Data extracted from a collection
*** Block opens ***
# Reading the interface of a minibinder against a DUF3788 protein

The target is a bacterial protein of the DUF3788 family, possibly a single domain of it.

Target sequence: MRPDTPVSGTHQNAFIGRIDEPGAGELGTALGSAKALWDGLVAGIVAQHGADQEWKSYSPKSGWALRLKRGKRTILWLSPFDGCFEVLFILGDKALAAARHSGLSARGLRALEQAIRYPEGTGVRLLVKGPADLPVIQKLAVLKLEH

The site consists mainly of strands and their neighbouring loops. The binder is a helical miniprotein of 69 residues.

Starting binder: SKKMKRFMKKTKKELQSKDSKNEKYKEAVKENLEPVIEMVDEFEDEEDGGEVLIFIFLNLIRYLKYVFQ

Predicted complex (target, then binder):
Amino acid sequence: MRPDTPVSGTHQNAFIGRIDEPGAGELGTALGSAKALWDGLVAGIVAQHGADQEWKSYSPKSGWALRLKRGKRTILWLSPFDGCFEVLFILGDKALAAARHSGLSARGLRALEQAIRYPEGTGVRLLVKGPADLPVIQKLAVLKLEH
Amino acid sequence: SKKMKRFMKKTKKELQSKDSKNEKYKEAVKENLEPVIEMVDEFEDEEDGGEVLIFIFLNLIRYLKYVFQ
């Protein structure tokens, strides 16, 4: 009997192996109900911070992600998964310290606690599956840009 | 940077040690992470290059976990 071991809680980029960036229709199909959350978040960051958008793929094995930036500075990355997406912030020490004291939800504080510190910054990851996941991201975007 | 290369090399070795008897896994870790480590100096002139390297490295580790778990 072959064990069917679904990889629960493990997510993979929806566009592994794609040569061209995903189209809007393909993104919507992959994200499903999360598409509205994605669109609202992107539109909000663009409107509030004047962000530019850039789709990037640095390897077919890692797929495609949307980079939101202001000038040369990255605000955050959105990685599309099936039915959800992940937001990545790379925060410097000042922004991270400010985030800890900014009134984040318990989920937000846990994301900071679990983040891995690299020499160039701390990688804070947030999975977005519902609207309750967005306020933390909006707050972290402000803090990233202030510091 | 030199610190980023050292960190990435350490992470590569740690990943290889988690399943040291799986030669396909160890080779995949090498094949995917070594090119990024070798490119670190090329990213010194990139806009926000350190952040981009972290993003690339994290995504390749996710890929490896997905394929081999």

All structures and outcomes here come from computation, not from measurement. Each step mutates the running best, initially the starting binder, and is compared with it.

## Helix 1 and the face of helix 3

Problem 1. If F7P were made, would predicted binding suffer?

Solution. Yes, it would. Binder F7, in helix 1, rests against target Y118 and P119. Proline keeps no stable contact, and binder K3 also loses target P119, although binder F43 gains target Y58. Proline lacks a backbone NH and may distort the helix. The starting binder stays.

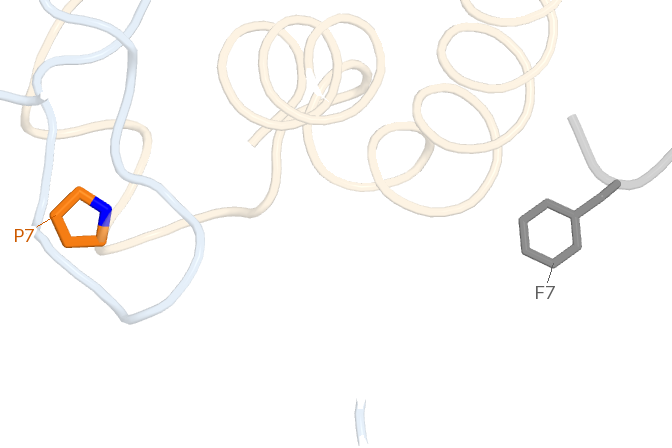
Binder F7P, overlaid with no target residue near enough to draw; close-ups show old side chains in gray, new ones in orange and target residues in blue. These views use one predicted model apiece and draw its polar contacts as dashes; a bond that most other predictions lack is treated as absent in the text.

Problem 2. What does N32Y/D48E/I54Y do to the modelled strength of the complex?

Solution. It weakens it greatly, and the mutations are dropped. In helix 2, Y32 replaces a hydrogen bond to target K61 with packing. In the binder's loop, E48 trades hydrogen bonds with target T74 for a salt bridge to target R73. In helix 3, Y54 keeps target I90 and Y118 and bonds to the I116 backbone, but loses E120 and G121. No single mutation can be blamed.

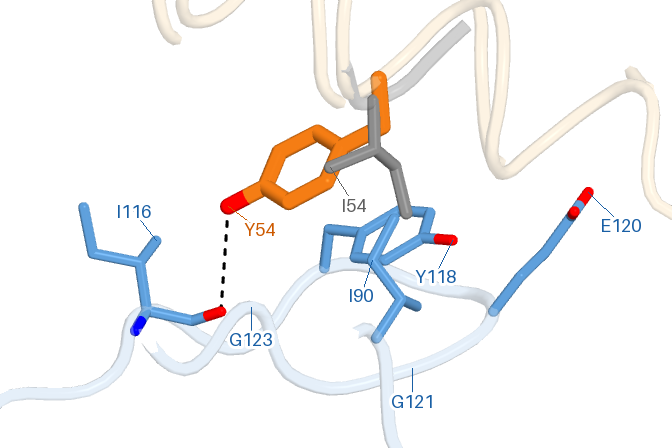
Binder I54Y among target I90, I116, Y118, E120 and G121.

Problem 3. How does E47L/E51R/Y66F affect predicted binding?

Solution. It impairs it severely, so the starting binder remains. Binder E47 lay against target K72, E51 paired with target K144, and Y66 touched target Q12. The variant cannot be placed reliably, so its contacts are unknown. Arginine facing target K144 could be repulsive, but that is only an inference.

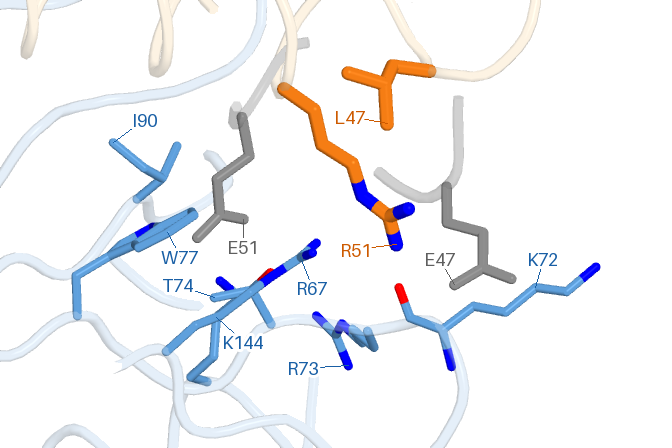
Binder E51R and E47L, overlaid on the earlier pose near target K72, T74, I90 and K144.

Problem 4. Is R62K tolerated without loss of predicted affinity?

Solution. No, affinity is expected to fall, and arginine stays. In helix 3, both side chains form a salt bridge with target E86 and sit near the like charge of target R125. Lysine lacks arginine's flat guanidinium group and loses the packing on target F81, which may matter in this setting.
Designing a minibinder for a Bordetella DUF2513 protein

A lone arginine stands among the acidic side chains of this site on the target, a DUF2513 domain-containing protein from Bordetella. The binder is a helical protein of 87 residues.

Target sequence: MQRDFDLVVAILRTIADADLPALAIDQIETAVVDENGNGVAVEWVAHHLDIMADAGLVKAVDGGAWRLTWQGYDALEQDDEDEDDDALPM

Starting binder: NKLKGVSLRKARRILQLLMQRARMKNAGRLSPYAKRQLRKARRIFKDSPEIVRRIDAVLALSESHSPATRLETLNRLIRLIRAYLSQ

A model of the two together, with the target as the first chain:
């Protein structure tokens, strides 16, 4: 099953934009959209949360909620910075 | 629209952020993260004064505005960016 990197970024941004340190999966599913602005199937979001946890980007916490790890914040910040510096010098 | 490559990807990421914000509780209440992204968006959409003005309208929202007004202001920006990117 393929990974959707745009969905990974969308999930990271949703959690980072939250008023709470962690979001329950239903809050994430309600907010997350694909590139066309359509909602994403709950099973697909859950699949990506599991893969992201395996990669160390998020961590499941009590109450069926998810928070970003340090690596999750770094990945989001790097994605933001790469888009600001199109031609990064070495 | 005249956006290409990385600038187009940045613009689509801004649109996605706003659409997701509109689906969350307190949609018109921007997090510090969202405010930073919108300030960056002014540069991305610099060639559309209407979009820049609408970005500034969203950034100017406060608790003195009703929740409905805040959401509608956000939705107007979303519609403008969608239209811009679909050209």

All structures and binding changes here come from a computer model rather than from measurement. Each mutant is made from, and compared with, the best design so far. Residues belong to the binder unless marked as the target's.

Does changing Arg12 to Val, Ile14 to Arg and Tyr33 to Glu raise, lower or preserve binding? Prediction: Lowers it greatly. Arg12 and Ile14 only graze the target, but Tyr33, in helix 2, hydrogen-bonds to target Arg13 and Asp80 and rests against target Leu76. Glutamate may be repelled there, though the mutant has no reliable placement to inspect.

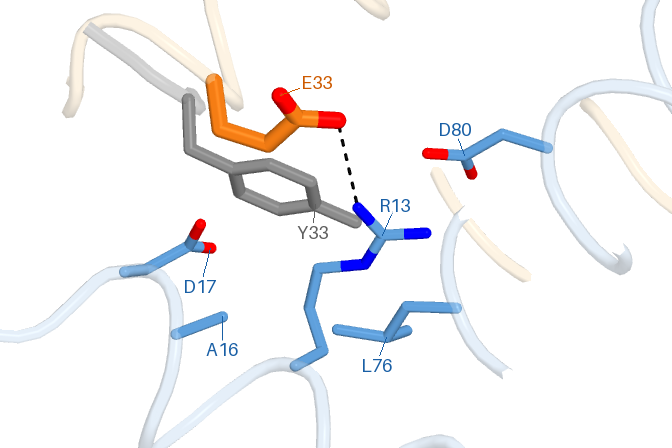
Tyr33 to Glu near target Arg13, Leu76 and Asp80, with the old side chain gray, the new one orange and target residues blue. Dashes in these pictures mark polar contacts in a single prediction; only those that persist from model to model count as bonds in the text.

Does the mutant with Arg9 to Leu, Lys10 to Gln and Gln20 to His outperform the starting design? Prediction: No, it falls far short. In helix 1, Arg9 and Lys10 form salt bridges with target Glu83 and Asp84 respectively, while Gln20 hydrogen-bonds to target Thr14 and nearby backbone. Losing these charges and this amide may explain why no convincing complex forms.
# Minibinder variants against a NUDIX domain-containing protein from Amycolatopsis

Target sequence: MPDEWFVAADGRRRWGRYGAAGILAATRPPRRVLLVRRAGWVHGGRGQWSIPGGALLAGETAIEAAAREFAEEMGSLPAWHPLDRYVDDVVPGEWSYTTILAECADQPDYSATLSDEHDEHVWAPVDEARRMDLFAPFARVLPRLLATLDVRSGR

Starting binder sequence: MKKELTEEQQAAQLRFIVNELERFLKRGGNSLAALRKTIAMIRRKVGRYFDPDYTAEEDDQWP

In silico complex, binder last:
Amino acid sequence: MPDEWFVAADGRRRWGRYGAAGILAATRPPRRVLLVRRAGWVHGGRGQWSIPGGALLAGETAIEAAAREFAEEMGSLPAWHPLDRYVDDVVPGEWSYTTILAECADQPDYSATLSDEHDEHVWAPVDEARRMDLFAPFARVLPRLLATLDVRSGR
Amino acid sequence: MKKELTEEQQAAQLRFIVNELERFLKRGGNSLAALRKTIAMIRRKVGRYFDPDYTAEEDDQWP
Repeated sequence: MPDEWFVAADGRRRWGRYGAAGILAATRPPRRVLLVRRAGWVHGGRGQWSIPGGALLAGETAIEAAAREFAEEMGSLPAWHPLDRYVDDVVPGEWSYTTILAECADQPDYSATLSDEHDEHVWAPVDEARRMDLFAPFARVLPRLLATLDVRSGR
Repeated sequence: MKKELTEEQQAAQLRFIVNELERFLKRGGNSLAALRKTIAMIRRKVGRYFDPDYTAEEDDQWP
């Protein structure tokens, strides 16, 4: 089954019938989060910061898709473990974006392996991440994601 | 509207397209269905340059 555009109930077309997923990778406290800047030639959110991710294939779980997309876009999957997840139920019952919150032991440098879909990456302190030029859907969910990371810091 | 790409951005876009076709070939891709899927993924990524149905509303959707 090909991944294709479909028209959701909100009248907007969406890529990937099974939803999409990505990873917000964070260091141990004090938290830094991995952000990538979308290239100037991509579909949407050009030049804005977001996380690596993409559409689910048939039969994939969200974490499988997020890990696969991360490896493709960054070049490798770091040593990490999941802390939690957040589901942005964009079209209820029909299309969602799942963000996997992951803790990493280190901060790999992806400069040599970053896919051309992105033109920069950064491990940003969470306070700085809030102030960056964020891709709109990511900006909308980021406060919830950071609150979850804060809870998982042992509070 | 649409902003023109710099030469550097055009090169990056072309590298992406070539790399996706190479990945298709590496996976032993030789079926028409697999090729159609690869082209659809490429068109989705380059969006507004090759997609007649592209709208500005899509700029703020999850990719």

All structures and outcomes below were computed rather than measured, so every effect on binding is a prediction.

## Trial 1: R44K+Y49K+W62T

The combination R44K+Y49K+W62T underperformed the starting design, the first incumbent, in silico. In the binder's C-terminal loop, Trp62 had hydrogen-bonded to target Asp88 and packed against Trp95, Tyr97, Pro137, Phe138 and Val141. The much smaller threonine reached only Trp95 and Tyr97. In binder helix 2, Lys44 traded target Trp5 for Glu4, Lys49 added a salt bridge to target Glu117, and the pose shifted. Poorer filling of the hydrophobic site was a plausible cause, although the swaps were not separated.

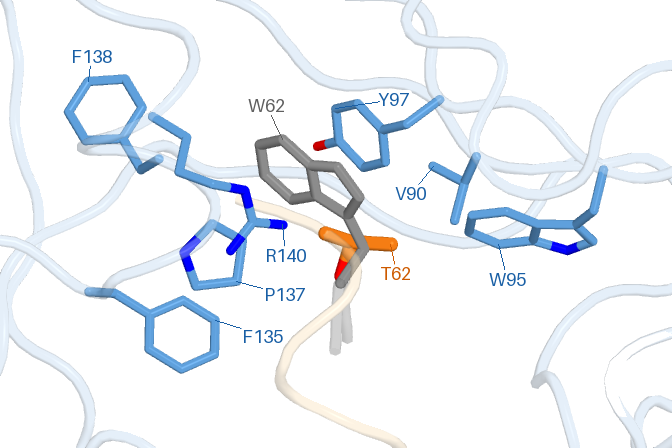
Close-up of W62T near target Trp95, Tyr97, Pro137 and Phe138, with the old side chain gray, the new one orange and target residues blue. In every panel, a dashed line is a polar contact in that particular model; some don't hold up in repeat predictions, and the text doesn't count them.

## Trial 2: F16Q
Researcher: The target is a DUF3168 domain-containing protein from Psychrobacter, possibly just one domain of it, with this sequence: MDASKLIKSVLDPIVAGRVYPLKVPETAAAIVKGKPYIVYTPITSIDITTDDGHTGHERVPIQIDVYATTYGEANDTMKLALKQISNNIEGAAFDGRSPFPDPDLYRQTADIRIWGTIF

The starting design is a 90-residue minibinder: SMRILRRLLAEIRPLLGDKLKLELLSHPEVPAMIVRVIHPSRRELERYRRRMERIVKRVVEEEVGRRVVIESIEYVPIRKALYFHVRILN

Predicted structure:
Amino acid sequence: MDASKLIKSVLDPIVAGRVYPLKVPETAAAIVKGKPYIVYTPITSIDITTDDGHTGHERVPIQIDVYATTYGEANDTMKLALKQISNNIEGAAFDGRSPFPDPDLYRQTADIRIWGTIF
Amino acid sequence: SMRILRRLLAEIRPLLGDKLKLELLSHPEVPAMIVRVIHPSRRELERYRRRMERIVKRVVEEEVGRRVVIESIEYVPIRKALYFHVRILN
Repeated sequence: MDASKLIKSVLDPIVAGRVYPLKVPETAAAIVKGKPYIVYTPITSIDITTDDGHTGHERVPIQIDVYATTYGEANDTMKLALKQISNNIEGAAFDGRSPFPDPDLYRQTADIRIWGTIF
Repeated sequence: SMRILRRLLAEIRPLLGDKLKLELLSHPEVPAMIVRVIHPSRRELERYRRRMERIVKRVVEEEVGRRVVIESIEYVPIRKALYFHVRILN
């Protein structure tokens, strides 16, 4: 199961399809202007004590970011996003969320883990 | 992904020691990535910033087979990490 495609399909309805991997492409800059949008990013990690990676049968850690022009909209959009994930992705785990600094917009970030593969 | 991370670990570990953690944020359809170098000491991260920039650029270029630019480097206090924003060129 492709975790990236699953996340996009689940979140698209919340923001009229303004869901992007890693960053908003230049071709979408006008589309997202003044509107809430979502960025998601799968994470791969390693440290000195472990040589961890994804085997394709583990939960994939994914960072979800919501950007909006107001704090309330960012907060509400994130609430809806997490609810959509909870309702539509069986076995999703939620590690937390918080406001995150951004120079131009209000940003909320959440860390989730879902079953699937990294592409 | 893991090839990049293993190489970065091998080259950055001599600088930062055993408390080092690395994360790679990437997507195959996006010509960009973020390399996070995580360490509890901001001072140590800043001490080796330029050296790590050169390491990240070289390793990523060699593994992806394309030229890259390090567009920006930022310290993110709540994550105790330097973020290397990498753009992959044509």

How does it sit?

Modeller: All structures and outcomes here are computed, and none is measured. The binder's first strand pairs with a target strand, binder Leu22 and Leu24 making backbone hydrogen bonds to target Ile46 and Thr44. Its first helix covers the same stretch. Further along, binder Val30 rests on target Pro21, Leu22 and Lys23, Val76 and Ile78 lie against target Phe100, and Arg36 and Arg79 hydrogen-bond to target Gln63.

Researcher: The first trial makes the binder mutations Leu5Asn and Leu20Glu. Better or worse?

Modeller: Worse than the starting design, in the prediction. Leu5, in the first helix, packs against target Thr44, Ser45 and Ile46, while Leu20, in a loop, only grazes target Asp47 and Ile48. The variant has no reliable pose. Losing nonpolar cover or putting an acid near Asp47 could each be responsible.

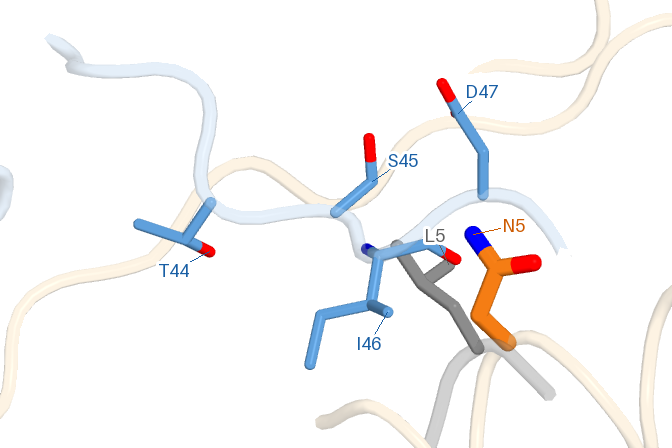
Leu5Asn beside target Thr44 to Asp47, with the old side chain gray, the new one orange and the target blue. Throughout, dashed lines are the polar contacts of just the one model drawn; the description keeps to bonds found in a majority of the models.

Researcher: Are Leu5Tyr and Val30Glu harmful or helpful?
*** Block closes ***
*Work instruction*
Every line above from the one with "Problem 3. How" down to the one with "A model of the" must be written out exactly, and no picture may appear.

*Problem solution*
Problem 3. How does E47L/E51R/Y66F affect predicted binding?

Solution. It impairs it severely, so the starting binder remains. Binder E47 lay against target K72, E51 paired with target K144, and Y66 touched target Q12. The variant cannot be placed reliably, so its contacts are unknown. Arginine facing target K144 could be repulsive, but that is only an inference.

Binder E51R and E47L, overlaid on the earlier pose near target K72, T74, I90 and K144.

Problem 4. Is R62K tolerated without loss of predicted affinity?

Solution. No, affinity is expected to fall, and arginine stays. In helix 3, both side chains form a salt bridge with target E86 and sit near the like charge of target R125. Lysine lacks arginine's flat guanidinium group and loses the packing on target F81, which may matter in this setting.
Designing a minibinder for a Bordetella DUF2513 protein

A lone arginine stands among the acidic side chains of this site on the target, a DUF2513 domain-containing protein from Bordetella. The binder is a helical protein of 87 residues.

Target sequence: MQRDFDLVVAILRTIADADLPALAIDQIETAVVDENGNGVAVEWVAHHLDIMADAGLVKAVDGGAWRLTWQGYDALEQDDEDEDDDALPM

Starting binder: NKLKGVSLRKARRILQLLMQRARMKNAGRLSPYAKRQLRKARRIFKDSPEIVRRIDAVLALSESHSPATRLETLNRLIRLIRAYLSQ

A model of the two together, with the target as the first chain:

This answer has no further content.